== Supplied entries ==

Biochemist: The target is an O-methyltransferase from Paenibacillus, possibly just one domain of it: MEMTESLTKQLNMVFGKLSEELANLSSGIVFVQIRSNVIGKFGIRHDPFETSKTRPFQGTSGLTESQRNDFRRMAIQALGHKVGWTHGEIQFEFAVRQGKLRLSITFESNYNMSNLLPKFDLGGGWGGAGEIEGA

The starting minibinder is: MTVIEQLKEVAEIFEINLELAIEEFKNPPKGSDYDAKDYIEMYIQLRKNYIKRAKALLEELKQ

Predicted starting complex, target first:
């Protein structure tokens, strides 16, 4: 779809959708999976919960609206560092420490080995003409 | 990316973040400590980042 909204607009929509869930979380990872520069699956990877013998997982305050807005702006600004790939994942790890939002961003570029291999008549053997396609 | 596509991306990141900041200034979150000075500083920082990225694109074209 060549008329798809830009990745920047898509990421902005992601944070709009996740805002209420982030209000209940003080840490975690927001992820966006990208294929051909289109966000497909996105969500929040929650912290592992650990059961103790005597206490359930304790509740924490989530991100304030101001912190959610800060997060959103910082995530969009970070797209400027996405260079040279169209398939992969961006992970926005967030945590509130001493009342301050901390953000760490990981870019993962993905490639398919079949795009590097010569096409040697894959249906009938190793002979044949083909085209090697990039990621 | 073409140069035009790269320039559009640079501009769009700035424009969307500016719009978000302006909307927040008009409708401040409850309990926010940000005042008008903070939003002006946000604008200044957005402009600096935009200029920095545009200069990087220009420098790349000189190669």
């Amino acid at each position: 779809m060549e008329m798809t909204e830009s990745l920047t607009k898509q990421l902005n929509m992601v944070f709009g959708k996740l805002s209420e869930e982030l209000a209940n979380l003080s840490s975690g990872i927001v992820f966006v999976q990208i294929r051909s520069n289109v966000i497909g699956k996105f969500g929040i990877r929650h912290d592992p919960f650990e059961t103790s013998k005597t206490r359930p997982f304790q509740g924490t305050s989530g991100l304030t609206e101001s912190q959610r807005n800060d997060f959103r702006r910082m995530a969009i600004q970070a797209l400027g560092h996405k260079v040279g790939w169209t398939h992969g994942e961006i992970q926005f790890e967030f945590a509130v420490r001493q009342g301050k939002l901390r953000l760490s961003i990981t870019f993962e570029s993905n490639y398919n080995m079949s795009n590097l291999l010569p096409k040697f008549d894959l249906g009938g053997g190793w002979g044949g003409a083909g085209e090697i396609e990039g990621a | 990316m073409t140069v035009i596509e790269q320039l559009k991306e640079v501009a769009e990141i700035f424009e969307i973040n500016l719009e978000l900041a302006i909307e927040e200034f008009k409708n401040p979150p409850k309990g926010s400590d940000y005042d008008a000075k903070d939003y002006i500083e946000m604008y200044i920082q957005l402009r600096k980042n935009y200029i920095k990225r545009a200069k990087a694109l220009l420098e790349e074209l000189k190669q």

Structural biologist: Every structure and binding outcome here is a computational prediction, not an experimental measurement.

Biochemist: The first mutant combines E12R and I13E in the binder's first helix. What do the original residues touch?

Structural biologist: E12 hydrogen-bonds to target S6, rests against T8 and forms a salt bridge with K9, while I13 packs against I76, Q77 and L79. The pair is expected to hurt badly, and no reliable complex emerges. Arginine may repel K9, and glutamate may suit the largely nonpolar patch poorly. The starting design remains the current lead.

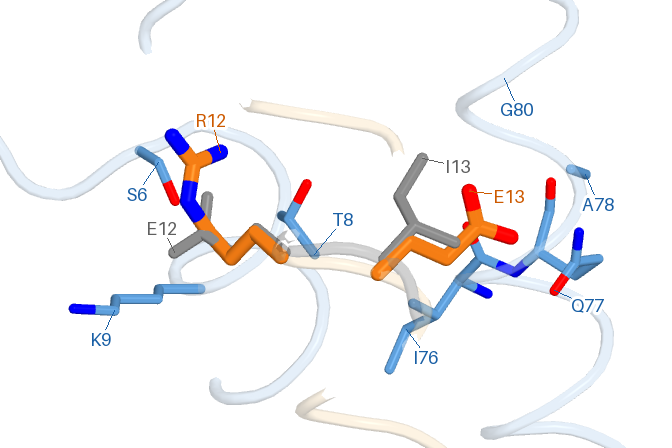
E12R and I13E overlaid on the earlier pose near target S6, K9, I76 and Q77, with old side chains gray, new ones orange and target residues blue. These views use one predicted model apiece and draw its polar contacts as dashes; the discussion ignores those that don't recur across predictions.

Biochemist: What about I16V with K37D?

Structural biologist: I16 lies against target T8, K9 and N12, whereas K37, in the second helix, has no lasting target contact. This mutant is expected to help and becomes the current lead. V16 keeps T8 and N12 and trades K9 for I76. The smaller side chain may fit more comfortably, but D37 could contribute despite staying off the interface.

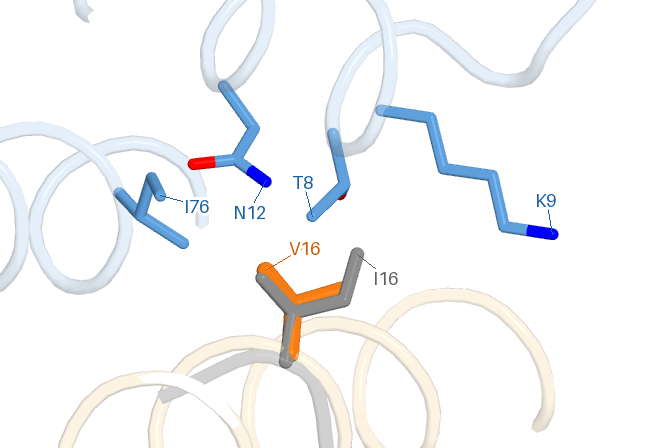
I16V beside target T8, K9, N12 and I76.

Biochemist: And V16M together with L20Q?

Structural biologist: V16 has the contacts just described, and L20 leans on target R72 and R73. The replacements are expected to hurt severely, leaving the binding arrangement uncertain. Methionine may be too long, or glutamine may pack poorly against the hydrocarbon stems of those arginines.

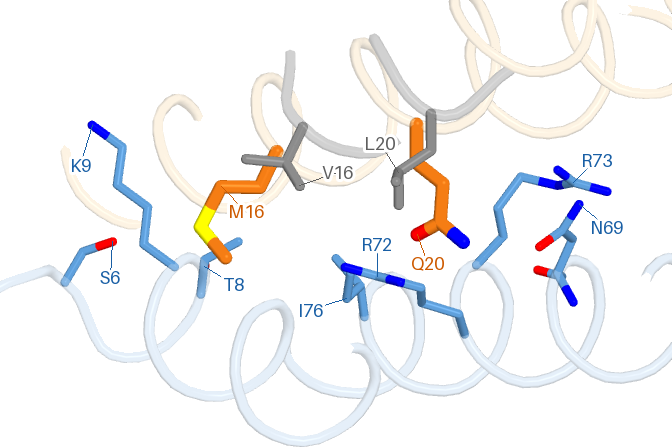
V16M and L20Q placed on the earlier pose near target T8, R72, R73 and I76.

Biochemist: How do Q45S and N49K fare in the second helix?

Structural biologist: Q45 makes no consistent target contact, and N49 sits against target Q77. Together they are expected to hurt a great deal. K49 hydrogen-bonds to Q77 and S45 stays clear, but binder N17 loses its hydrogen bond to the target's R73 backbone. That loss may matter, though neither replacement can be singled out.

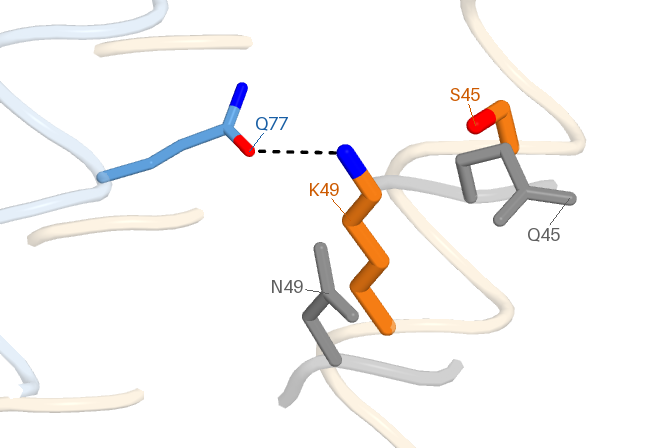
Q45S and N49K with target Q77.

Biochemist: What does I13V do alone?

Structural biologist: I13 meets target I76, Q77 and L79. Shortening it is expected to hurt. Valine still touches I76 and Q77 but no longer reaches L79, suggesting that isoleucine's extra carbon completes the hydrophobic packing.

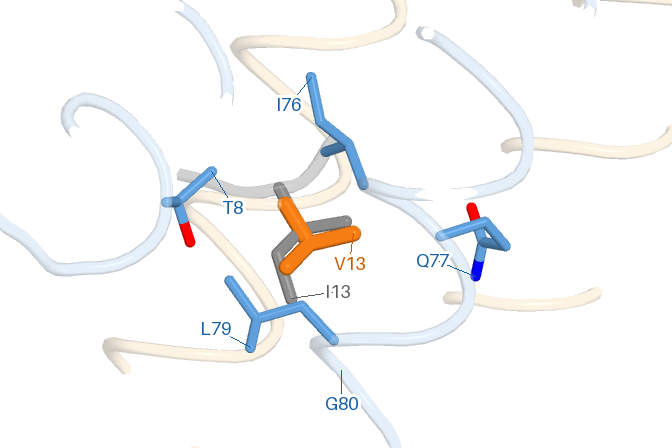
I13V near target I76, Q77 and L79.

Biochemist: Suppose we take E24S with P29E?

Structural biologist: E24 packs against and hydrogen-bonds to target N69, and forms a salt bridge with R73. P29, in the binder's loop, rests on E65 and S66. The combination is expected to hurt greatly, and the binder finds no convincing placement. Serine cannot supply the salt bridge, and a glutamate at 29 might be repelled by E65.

===

The problem: Copy out every line of the listing that includes the string "packs".

Exercise answer:
Structural biologist: E12 hydrogen-bonds to target S6, rests against T8 and forms a salt bridge with K9, while I13 packs against I76, Q77 and L79. The pair is expected to hurt badly, and no reliable complex emerges. Arginine may repel K9, and glutamate may suit the largely nonpolar patch poorly. The starting design remains the current lead.
Structural biologist: E24 packs against and hydrogen-bonds to target N69, and forms a salt bridge with R73. P29, in the binder's loop, rests on E65 and S66. The combination is expected to hurt greatly, and the binder finds no convincing placement. Serine cannot supply the salt bridge, and a glutamate at 29 might be repelled by E65.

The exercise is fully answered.